AY Honor Block Printing Answer Key
- The block is a piece of material into which the design to be printed is carved. Linoleum is a common block material, but people also use wood, or even potatoes. Linoleum is inexpensive, easy to carve, and makes good prints. Wood is more difficult to work with, and potatoes do not make the greatest prints. Also, you can't really save a potato, as it will begin to decompose as soon as it is cut. Linoleum can be put away for several years and then reused. A new technique uses hobby foam sheets glued to Styrofoam or some other base, which allows you to carve the image without reversing it. Another easy to work with block material is lightweight foam (perhaps from recycled fast food take out containers) as used in this video.
- If you are using linoleum or wood, you will need to sand the surface first to eliminate the texturing.

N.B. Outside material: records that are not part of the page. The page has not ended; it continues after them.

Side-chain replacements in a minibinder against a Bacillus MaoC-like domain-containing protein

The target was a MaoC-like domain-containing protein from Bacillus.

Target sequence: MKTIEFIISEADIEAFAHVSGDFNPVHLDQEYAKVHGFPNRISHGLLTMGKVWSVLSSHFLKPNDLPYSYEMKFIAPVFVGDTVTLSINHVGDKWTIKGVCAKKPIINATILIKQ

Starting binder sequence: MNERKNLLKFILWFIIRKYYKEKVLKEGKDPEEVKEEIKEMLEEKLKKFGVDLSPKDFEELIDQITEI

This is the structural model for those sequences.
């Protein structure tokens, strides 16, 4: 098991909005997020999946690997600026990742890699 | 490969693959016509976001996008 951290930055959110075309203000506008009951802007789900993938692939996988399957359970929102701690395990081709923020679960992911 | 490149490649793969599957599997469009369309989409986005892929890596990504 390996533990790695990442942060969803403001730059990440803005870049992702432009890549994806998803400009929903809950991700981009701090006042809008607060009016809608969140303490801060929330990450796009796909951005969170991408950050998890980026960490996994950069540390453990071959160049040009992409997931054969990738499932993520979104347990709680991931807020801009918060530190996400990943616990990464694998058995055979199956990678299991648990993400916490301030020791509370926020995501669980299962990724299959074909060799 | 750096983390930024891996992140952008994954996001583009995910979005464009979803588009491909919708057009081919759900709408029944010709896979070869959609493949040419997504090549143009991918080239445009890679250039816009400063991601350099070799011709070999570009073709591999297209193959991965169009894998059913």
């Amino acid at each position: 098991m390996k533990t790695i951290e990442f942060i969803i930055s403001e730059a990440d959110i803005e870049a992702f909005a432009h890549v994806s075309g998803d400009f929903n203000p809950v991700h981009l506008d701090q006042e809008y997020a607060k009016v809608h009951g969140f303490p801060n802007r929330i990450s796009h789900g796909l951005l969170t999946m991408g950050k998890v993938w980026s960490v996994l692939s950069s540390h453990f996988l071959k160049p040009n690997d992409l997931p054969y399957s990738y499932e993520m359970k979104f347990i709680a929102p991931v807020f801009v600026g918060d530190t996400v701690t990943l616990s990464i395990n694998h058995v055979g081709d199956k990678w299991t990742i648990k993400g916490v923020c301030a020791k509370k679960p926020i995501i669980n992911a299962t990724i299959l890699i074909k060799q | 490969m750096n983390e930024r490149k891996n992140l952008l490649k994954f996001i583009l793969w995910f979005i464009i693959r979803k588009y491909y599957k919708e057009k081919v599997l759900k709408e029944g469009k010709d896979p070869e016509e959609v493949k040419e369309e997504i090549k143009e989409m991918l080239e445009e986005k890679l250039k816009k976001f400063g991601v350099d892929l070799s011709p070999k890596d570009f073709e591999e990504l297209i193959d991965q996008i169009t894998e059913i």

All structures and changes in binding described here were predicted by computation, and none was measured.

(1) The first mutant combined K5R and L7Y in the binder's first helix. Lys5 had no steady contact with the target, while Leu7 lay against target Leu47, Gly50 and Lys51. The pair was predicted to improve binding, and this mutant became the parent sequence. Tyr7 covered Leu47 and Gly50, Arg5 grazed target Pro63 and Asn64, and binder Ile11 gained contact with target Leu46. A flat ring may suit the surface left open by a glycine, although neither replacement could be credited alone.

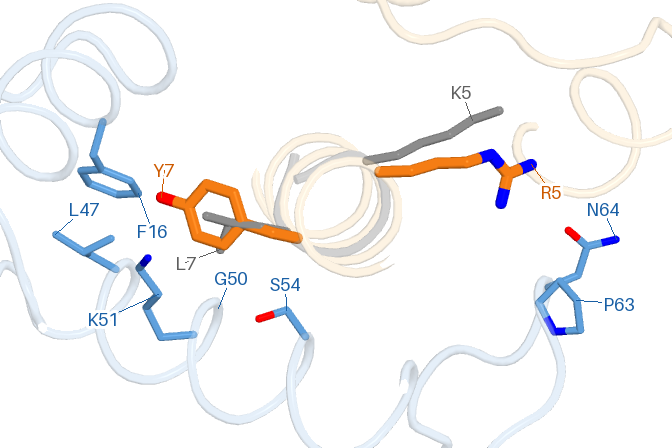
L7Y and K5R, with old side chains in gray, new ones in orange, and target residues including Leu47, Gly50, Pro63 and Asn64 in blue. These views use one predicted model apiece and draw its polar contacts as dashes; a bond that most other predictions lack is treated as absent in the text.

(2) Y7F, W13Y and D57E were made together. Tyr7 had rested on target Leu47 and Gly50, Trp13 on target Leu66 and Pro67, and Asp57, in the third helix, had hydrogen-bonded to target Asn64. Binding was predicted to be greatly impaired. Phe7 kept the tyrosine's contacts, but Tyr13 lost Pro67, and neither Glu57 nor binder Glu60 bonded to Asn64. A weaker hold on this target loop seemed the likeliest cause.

Texturing will come through in your print, which may or may not be desired.
- Ink or Paint
- Many people prefer to use oil-based ink, but beware - oil-based inks will permanently stain clothing. If you are teaching this honor to a group of children, you would be well advised to stick with water soluble ink. For different effects you can use water soluable paints.

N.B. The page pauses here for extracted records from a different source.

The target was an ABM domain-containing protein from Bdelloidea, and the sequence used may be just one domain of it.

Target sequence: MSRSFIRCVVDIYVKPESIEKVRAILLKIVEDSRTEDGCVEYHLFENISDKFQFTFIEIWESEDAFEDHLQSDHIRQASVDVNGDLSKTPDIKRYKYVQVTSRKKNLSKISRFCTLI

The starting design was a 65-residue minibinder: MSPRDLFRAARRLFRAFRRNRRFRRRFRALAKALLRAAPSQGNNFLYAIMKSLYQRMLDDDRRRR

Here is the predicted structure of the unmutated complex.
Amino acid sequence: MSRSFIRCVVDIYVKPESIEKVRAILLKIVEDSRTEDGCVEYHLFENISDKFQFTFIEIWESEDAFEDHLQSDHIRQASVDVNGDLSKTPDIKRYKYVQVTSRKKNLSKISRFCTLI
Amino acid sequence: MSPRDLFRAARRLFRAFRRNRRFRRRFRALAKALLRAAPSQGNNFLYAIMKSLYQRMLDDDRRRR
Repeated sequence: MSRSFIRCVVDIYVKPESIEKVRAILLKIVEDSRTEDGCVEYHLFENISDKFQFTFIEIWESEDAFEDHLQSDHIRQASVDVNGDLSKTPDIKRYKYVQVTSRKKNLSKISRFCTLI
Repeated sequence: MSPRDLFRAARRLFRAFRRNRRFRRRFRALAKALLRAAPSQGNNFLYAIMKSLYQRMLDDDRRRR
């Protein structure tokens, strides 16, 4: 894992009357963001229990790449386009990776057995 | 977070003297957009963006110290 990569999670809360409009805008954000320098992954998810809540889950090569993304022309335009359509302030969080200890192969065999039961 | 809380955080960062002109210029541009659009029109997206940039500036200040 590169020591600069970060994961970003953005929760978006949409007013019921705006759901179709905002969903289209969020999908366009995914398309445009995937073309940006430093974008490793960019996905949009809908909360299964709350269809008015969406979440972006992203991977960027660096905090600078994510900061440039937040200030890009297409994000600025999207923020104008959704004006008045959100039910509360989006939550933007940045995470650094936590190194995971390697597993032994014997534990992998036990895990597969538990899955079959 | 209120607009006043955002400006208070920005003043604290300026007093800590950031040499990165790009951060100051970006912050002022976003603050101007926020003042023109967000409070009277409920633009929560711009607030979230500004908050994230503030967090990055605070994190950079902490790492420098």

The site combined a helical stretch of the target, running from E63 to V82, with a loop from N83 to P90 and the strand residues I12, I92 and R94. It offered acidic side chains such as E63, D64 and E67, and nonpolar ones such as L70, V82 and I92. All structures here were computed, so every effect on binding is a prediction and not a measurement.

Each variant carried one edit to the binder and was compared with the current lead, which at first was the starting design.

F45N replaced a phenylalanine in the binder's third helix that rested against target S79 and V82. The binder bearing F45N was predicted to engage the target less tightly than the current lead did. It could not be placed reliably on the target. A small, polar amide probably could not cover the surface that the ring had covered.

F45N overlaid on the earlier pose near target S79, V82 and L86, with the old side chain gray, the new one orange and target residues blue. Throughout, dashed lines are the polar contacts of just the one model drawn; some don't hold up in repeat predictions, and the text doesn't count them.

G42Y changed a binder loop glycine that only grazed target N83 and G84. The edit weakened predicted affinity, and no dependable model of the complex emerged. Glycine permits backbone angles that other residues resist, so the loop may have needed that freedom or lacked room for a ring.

- A brayer is a hand roller used in printmaking techniques to spread ink or to offset an image from a plate to paper. They can be made of rubber, sponge, acrylic, or leather. Rubber brayers come in varieties of hardness and are primarily used for relief printing. Leather rollers are only used in lithography. Sponge rollers are used only for scrapbooking and other craft applications. A spoon can stand in for the brayer.
- Piece of Glass
- Ink is poured onto a piece of glass, and then the brayer is rolled over it. This transfers the ink to the brayer. An old picture frame can work well for this.
- Paper or fabric
- Your design must be printed on something, right?
- The baren is a disk like device with a flat bottom and on the reverse side, a knotted handle. The baren is used to burnish (firmly rub) the paper to pick up ink that has been rolled onto a wood. linoleum, or hobby foam cut. You can also use a wooden spoon, soup spoon or even a rolling pin for this.
- Carbon paper
- Optional item for transferring traced images to the linoleum
- Paper towels
- For cleaning up!
The most confusing aspect of block printing letters is that the letters must be carved into the block as a mirror-image. When the block is pressed to the paper, the image will be reversed, and the letter will look proper. The saying "watch your p's and q's" comes from the fact that a p looks like a q, and a q looks like a p when viewing the type (whether movable type, or letters carved into a block).
The design to be printed must be carved into the block, or more specifically, the negative part of the design must be carved out. In other words, every part of the design that you wish to appear in the final product must be left intact in the block. Everything that you wish to not appear in the final product must be carved out of the block.
For multi-color prints, you will need a block for each color. All the red parts of the design are left intact, and the non-red parts are carved away. Repeat for other colors. When printing, pay close attention to the block's registration - that is, that each color block is correctly lined up. Once an inked block touches the paper, it's too late to make an adjustment.
For your initial prints, it is best to avoid highly detailed designs. Start with one color, and use large shapes. As your skills improve, you may include greater and greater detail and incorporate multiple colors.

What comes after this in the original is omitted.